From designing the car of the future to helping scientists explore the furthest reaches of the solar system, a degree in mechanical engineering offers students a diverse range of career opportunities. But with so many options, why choose the University of Surrey?
Of course, the location of the University is important for many students. Not only is it a short ten-minute walk from the historic centre of Guildford, but it boasts a campus surrounded by lush green lawns, a tranquil lake and shady trees to study under or where you can sit to simply clear your mind.
The University’s academic credentials are also extremely competitive, helping it rank fourth in the Guardian University Guide 2016. So what is it that gives Surrey the edge when it comes to academic achievement?
A choice of degrees
The University’s Department of Mechanical Engineering Sciences offers a choice of four undergraduate degrees - Mechanical Engineering, Automotive Engineering, Aerospace Engineering and Medical Engineering. One of the biggest attractions of Surrey is that the first year is the same across all four degrees, giving students a taste of each subject and the opportunity to switch programmes before they commit to one.

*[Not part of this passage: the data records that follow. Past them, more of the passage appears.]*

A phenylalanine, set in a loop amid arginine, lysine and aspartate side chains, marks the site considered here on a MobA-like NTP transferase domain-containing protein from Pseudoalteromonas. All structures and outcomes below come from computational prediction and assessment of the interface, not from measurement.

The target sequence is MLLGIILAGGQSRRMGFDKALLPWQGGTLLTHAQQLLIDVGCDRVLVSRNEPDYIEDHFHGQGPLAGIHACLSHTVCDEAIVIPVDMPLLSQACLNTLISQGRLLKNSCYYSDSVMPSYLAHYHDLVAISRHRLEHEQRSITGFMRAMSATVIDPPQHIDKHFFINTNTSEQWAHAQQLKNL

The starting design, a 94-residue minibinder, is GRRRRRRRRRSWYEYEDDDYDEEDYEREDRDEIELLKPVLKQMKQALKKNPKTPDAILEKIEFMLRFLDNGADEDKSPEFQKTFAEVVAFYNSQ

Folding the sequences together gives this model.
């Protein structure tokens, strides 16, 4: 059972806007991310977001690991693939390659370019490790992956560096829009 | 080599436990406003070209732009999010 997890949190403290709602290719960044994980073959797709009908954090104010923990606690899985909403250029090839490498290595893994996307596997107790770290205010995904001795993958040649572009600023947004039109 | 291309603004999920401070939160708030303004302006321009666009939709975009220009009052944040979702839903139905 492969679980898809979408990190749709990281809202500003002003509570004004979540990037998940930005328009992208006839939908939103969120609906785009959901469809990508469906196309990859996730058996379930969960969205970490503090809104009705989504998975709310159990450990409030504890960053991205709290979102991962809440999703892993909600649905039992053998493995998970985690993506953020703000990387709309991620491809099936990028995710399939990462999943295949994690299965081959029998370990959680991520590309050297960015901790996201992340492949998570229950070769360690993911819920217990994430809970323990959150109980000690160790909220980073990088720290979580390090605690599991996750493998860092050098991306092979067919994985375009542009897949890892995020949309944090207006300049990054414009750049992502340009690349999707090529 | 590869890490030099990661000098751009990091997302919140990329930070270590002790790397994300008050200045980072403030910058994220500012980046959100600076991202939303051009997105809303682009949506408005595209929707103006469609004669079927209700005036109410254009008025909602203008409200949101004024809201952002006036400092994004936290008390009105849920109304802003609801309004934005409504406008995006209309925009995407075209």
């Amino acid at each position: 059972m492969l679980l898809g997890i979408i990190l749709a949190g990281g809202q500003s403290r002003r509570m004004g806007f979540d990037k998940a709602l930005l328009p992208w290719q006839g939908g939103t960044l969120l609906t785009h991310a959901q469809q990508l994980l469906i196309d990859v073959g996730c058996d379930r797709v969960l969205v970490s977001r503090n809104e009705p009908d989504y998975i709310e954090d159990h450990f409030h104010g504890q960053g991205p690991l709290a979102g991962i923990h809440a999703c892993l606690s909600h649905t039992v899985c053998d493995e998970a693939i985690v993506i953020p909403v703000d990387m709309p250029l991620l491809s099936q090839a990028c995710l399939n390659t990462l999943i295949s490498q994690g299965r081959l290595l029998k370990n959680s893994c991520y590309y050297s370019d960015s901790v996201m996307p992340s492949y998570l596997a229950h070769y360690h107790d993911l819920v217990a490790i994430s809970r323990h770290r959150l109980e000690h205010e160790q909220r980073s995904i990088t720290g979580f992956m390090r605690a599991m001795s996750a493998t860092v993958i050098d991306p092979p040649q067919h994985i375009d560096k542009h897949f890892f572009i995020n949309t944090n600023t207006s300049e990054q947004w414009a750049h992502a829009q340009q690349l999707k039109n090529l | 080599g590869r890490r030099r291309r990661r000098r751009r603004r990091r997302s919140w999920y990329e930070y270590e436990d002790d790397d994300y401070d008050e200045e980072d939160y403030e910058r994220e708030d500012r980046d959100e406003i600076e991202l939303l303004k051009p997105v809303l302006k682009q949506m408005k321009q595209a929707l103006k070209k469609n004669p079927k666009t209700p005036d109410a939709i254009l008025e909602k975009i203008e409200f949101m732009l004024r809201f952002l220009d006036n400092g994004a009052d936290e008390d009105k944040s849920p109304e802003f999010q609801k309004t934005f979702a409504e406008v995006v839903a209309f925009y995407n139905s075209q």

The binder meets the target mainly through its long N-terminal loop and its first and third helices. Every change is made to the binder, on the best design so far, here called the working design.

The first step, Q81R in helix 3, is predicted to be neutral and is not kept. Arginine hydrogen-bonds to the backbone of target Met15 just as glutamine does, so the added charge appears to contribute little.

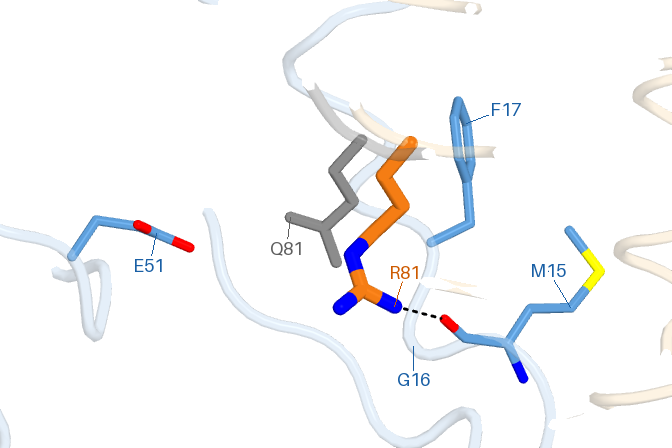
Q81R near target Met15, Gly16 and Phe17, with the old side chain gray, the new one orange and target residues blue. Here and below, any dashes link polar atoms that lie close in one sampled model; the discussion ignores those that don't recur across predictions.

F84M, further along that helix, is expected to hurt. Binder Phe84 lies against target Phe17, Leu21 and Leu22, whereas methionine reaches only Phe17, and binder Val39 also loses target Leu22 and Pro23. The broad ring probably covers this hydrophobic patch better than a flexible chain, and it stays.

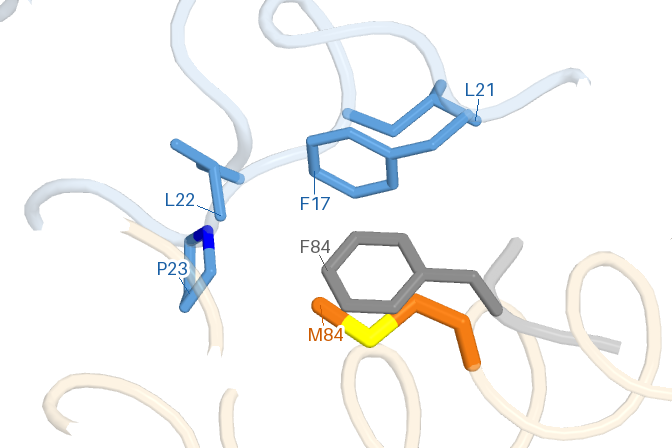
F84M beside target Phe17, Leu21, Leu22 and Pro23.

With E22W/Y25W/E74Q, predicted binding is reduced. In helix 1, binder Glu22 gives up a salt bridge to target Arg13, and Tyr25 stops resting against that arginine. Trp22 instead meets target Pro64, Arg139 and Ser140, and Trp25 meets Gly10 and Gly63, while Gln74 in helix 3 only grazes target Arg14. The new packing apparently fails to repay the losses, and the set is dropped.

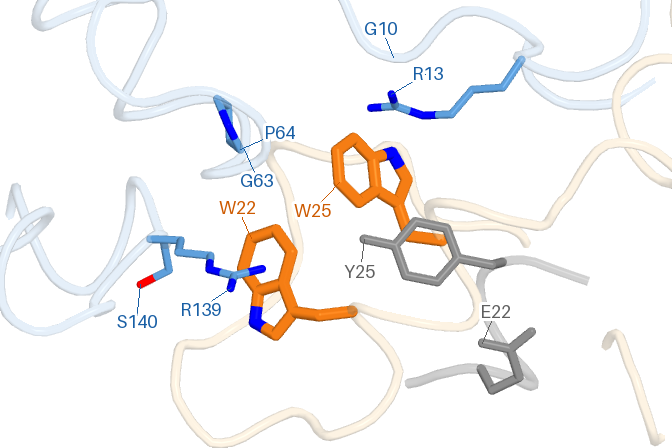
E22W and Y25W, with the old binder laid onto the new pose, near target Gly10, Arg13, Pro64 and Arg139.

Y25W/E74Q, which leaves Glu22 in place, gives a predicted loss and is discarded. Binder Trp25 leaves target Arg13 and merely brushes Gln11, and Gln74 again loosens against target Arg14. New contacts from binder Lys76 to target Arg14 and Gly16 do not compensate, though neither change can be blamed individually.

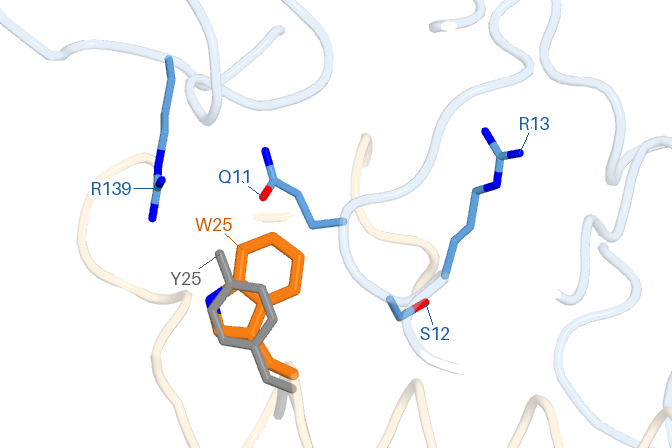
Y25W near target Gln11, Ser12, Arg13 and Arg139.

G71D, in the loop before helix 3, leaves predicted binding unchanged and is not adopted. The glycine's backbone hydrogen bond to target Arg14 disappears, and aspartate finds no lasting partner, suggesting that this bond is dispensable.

Professor Julie Yeomans, Head of the Department of Mechanical Engineering Sciences at the University of Surrey, says the shared first year allows students who may not have had much prior knowledge of the subject to move freely between the different disciplines. Students can then continue their degree, confident that they have chosen the right subject.
Professor Yeomans adds that the Department’s approach to teaching is also critical to academic success. While there are still traditional lectures, teachers also offer attention and support through small group tutorials.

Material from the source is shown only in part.